Before we went our separate ways, she asked me about what I wanted them to write on my CD. I gave it a few moments thought and realized that, while it was highly unlikely I'd be able to get my CD personalized, since there were going to be a lot of people there, I'd want them to personalize it with either "Jillers" "Keep on Keepin' on" various references to me being awesome, or else have them write something like "U R liek TTLY G8" or something else stupid like that.
I took my position at the end of the line - around the corner and by a small restaurant called "Le Marais Rotisserie" which reminded me of some of the small cafe's I'd seen in France. I went over to look at the menu, noted the prices as being something I'd expect from a Midtown "Trying to French" restaurant.
I waited online for about 5 hours, writing 19 pages worth of story, and found myself thinking "I should tell than 'thank you' since this has been like my most prolific day in writing history."
There was an odd dream-like feel about the whole thing. I tried to get a picture of the band, though I was less interested in that than a random water bottle I found, and subsequently kept. It was empty, which meant, as someone who is cheap and hasn't gotten to start their new job yet, I could stop at a water fountain and have free water (which actually tastes better than pricey bottled water). Soon, I became disinterested in getting a picture of Hanson, and more intent on getting cool pictures of the crowd there. The huge crowd interested me because, even though I'm a Hanson fan, I assume that there's only about 20 of us in any given area. I didn't realize, cynically so, that they still drew a huge crowd.
I kept my iPod on through the whole line process, the girls behind me were crying and shaking and screaming. The people in front of me were a rather lovely-dovey couple that I preferred to not here, and I just, generally, don't deal well in spaces occupied by thousands of people. Had I been there to see the show, I'd have coped better, but I know my limitations, which involve me not taking very well to people surrounding me, and me not being able to escape. It's some sort of phobia. I'm pretty sure it falls somewhere under the heading of Agoraphobia. Thankfully I don't get panic attacks. If I'm not in a crowded public setting where I'm in the midst of a crow with someone I know, I tend to space out.

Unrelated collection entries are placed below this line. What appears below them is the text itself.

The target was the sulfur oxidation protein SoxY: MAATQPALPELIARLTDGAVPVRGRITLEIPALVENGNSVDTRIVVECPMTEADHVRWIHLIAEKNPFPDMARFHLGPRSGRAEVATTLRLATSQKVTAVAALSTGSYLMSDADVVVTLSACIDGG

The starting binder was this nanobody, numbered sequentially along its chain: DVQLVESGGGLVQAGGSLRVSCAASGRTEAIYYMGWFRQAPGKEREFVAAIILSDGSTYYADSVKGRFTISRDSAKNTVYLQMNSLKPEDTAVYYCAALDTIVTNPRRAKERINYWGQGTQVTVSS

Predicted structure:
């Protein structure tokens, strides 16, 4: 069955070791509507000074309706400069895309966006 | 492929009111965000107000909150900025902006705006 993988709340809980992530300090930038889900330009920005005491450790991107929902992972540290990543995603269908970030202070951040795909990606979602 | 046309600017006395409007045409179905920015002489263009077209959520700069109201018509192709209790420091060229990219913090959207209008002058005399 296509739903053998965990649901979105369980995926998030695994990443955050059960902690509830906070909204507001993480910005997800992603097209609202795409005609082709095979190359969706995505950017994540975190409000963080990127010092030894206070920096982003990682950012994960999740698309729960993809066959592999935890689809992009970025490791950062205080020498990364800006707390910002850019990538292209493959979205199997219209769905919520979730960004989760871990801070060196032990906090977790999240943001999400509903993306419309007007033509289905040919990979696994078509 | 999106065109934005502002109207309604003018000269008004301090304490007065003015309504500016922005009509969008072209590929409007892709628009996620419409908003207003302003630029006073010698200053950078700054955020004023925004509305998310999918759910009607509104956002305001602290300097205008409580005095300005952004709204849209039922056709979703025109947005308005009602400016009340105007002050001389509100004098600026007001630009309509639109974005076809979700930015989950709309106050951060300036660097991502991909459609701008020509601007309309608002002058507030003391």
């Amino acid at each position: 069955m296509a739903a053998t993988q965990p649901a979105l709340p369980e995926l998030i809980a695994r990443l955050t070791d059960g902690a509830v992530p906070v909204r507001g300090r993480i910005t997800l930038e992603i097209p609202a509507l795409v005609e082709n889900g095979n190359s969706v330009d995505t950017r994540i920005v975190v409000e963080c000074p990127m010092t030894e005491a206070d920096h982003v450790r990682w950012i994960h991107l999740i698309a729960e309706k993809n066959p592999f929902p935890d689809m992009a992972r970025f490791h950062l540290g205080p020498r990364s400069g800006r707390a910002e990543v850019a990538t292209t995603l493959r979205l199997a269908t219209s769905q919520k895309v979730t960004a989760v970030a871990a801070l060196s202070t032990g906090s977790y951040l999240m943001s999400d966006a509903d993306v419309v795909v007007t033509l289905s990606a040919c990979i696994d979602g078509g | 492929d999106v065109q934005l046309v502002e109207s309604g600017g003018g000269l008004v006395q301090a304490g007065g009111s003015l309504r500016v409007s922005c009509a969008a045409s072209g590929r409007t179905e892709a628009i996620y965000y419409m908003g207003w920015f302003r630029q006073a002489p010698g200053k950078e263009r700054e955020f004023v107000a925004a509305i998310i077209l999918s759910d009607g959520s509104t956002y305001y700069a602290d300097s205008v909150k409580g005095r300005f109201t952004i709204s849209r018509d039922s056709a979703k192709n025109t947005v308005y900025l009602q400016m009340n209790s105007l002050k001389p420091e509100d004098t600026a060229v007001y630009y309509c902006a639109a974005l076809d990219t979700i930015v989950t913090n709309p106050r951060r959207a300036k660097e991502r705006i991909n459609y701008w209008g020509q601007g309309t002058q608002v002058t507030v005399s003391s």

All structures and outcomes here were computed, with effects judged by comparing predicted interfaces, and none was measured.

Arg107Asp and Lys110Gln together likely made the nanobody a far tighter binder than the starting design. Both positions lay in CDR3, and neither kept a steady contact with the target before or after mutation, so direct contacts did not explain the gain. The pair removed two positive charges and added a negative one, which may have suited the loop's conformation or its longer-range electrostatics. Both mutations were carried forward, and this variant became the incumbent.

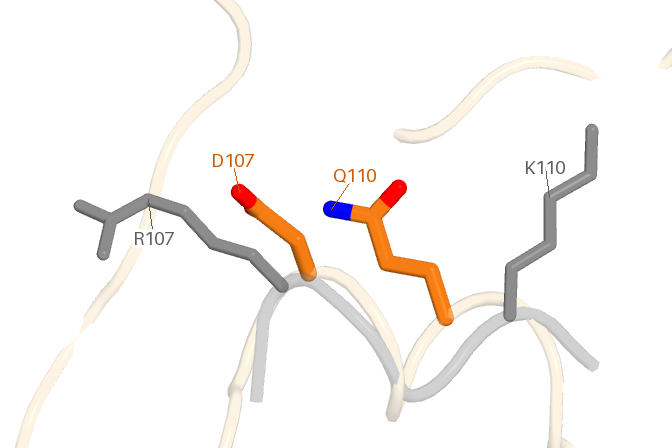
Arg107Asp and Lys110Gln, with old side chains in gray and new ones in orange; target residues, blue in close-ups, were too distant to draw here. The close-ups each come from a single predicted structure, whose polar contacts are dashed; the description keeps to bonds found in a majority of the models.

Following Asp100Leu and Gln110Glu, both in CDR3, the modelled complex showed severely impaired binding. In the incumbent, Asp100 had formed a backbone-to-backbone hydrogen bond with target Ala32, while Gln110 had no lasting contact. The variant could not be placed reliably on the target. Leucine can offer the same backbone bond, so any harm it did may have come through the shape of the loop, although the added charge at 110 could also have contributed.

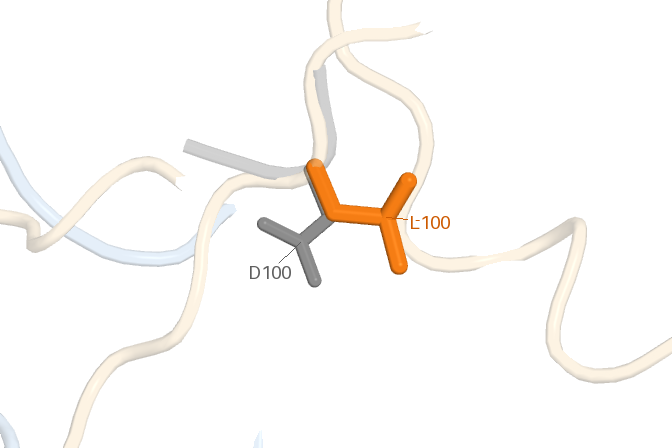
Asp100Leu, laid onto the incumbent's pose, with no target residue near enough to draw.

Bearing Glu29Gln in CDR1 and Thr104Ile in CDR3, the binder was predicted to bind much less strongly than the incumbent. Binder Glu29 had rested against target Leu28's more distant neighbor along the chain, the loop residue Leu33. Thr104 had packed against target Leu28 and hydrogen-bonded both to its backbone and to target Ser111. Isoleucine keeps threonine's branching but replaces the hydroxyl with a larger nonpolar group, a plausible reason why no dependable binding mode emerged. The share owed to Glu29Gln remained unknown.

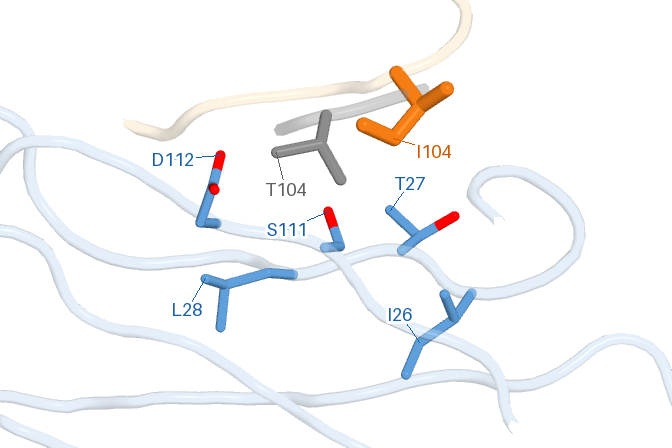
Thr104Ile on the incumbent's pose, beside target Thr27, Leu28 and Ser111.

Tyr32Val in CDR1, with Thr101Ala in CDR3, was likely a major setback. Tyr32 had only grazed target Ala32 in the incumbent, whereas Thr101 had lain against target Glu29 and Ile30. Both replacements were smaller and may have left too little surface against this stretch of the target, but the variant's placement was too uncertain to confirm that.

All logical thought goes from my head, and I notice things that aren't the people around me. My breathing also changes. Not in a big hyperventilating type way, just a small, subtle "I'm breathing faster" type way. I also tend to start to sweat. I don't know if that's due to the fear, or because with so many people jammed into one space, air conditioning or not, it's going to get really hot.
Besides my very slight phobia, I also hadn't slept in over 24 hours, nor had I eaten in about 10 hours. I was grumpy. I noticed a lot of people had their CDs out, or he booklets in the case out to a certain page. I had wanted each one to sign one place each - one on the back of the CD front case - so that I'd see it, all backwards, and through the cover, one on a page in the booklet, randomly opened, and one on the CD itself. I had a really good reason for that, but it seemed like I wouldn't be able to get that. And the body guard was saying how they'd only sign one thing, and wouldn't personalize anything. I fumbled through the booklet for the spot that was best for three autographs that I had seen other people open up to - the center picture of all three of them spread across two pages. I stowed my writing book in my pants - the way that I do, with one cover, literally, down the front of my pants, and the other one hanging outside. I fumbled with the book until I was up there, and, of course, didn't say anything.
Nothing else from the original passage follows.